Afinal… O que é isto — a voz das ruas? Quando um ministro do Supremo diz “Estou atendendo ao anseio popular”, “Temos de ouvir a voz das ruas”, eu estarei aqui para dizer “Alto lá! Como se afere isso? Como se determina e mede a voz das ruas? Tem uma pesquisa?”.
“A-há! Pegamos o professor Lenio”, alguém dirá. “Temos uma pesquisa.”
Bom, se a resposta for “sim, há uma pesquisa”, aí, paradoxalmente, o Judiciário não precisaria existir. A tese da voz das ruas torna o Judiciário autofágico. Porque se o anseio popular vale mais que a Constituição, caímos em um paradoxo: uma vez que podemos demonstrar o que pede o anseio popular, que vale mais que tudo, o Judiciário passa a ser dispensável.
Na verdade, nestes 30 anos da Constituição, ainda há um déficit considerável acerca do verdadeiro papel do rule of law. As faculdades de Direito colaboraram enormemente para que o ensino do Direito viesse a ser substituído por péssimas teorias políticas do poder. Resultado: na hora em que precisamos de resistência constitucional, o debate é tomado por posições ideológicas, em que soçobra(ra)m as garantias constitucionais.

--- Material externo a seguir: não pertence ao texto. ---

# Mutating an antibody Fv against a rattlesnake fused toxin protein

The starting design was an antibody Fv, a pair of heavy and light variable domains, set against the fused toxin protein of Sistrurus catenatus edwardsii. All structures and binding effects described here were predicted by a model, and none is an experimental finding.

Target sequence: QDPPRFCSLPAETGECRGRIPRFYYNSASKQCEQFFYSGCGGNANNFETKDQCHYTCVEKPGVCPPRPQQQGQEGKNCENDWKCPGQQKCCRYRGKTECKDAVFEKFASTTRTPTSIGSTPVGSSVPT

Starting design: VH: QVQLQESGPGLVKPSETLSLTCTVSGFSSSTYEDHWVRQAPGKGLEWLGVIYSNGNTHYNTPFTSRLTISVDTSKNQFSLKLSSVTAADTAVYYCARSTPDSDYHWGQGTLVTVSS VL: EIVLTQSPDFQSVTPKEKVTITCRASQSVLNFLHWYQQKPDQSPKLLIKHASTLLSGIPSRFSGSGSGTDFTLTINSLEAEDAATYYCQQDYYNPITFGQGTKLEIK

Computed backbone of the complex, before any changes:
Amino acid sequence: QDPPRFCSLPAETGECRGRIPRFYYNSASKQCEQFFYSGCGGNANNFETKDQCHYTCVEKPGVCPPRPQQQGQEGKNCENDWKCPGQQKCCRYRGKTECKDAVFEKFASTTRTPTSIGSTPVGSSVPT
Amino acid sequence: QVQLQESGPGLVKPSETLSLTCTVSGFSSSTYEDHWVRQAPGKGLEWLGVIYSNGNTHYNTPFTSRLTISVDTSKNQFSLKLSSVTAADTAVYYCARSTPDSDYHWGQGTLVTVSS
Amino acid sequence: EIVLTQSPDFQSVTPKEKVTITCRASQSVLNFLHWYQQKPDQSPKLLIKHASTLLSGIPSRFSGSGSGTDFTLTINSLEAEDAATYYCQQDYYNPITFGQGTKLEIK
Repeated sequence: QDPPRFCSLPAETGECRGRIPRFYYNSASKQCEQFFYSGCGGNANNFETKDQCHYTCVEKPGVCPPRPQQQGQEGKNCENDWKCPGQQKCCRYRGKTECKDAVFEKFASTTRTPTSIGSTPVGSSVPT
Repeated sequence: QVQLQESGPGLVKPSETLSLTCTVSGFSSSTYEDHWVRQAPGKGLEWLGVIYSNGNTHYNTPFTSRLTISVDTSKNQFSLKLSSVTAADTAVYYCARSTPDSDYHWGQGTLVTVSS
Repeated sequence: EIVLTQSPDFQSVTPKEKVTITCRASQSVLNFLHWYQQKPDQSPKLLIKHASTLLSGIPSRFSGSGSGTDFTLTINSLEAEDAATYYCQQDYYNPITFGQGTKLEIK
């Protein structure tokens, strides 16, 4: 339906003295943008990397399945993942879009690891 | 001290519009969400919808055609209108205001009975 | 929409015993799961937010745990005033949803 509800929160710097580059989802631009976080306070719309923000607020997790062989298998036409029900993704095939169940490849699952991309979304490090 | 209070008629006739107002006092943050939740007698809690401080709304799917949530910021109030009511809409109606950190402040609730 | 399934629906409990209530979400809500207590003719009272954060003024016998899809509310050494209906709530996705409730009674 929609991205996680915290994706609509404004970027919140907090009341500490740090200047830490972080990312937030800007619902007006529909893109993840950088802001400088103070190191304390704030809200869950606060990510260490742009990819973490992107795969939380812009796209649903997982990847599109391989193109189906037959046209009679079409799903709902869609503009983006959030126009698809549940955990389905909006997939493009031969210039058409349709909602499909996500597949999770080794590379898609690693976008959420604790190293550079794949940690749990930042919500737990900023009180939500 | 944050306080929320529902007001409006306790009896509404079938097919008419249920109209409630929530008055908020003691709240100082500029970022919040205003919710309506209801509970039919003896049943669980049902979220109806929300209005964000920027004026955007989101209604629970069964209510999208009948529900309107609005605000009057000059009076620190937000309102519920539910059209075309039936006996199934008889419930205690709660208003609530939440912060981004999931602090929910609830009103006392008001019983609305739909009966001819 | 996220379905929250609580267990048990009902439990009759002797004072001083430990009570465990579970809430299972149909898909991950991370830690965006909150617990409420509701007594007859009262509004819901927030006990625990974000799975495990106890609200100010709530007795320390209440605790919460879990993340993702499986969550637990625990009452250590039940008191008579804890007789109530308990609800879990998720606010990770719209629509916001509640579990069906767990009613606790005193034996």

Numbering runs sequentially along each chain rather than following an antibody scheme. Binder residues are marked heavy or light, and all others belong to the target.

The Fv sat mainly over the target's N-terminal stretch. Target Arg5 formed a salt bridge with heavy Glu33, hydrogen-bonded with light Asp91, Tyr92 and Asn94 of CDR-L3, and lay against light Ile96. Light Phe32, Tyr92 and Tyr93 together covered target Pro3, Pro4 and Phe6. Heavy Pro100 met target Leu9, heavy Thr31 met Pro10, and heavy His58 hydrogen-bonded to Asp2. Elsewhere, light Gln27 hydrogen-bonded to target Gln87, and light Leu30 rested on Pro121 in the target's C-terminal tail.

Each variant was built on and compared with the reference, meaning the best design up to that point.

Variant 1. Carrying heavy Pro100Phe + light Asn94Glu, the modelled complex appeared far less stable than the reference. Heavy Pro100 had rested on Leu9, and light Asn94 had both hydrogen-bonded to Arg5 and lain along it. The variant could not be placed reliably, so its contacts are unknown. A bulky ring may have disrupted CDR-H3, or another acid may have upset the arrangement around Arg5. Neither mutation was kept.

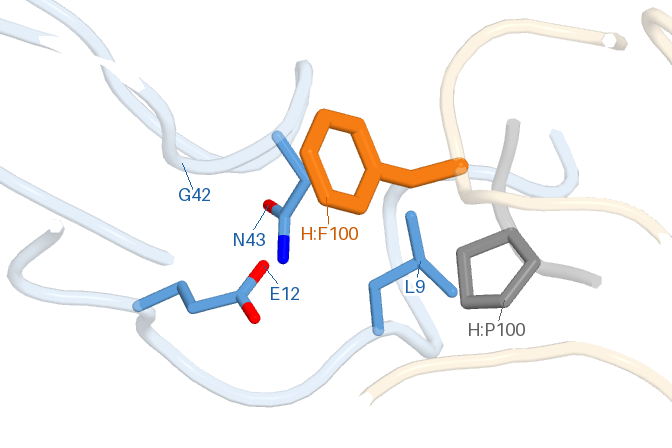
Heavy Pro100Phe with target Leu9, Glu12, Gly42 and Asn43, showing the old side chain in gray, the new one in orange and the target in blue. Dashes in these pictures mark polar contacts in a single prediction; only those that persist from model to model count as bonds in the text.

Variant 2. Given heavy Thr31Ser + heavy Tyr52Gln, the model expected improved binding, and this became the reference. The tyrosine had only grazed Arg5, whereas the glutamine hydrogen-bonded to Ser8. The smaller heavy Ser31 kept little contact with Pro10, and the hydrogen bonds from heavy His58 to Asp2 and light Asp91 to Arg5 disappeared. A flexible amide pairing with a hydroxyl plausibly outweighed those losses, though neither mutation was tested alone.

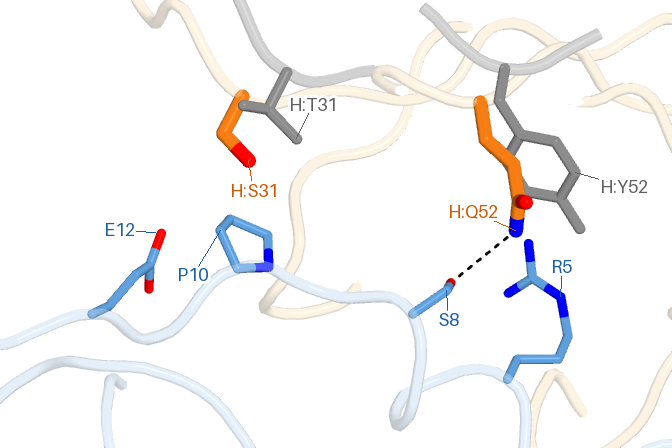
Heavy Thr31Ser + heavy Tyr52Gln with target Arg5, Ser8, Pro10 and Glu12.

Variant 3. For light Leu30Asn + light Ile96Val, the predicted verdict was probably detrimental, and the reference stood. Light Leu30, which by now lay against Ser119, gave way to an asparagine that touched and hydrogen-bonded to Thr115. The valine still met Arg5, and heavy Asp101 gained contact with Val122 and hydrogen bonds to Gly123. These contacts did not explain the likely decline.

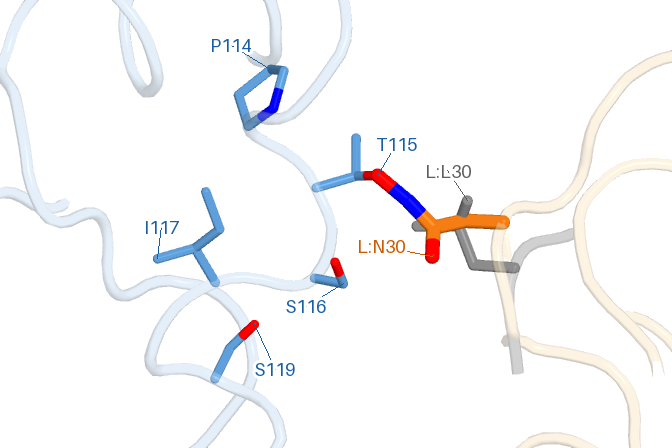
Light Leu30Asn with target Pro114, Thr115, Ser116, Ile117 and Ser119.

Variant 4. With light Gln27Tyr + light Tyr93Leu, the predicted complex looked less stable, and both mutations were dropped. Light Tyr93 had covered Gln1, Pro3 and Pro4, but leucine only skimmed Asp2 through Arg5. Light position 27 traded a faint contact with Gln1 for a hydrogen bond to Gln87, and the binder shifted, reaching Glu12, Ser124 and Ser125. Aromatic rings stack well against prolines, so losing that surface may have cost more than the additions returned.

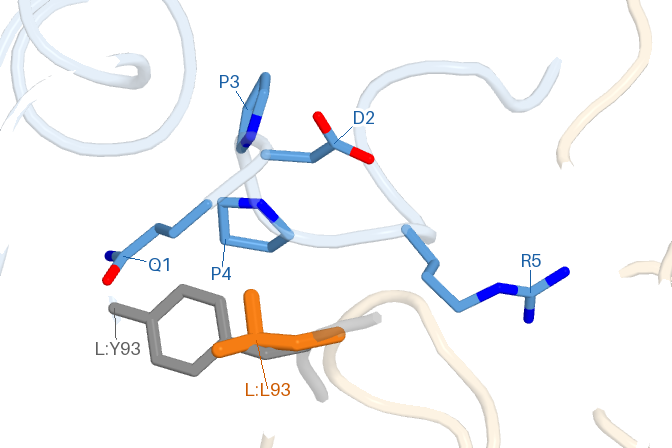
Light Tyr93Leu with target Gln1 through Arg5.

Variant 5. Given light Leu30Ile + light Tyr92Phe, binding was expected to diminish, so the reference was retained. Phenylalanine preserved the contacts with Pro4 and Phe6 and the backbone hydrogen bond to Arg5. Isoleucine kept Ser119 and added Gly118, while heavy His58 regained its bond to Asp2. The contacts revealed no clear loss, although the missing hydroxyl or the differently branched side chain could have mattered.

Quando um magistrado diz que julga “conforme sua consciência” ou julga “conforme o justo” ou “primeiro decide e depois vai encontrar um fundamento” ou ainda “julga conforme os clamores da sociedade”, é porque está repetindo algo enraizado no imaginário jurídico. É o velho dualismo metodológico que volta. E, naturalmente, um comportamento que se naturaliza leva muitos anos para “desnaturalizar”. Transforma-se em dogmática, eliminando o tempo e as coisas (cronofobia e factumfobia). E o que ocorre é que não queremos admitir que ideologizamos — para usar uma palavra suave — a aplicação da lei no país.
A comunidade jurídica está em insolvência epistêmica. Fracassamos, porque não conseguimos contrapor ao dualismo uma coisa minimamente óbvia, obviamente mínima: Constituição é remédio contra a maioria. Um Supremo Tribunal não pode atender à “voz das ruas”, porque, entre o clamor das ruas e da Constituição, vale o ronco da Constituição. Ora, nenhuma democracia no mundo se fortaleceu com questões sazonais.
Resumindo: se for verdade que o Judiciário (em especial, o STF) deve ouvir a voz das ruas e até existir pesquisa indicando isso, temos a seguinte questão: se a tese é boa, é ruim. Por uma simples razão: se a voz das ruas pode ser mensurada e deve ser levada em conta, já não precisa(re)mos do Judiciário. E a Constituição se torna desnecessária.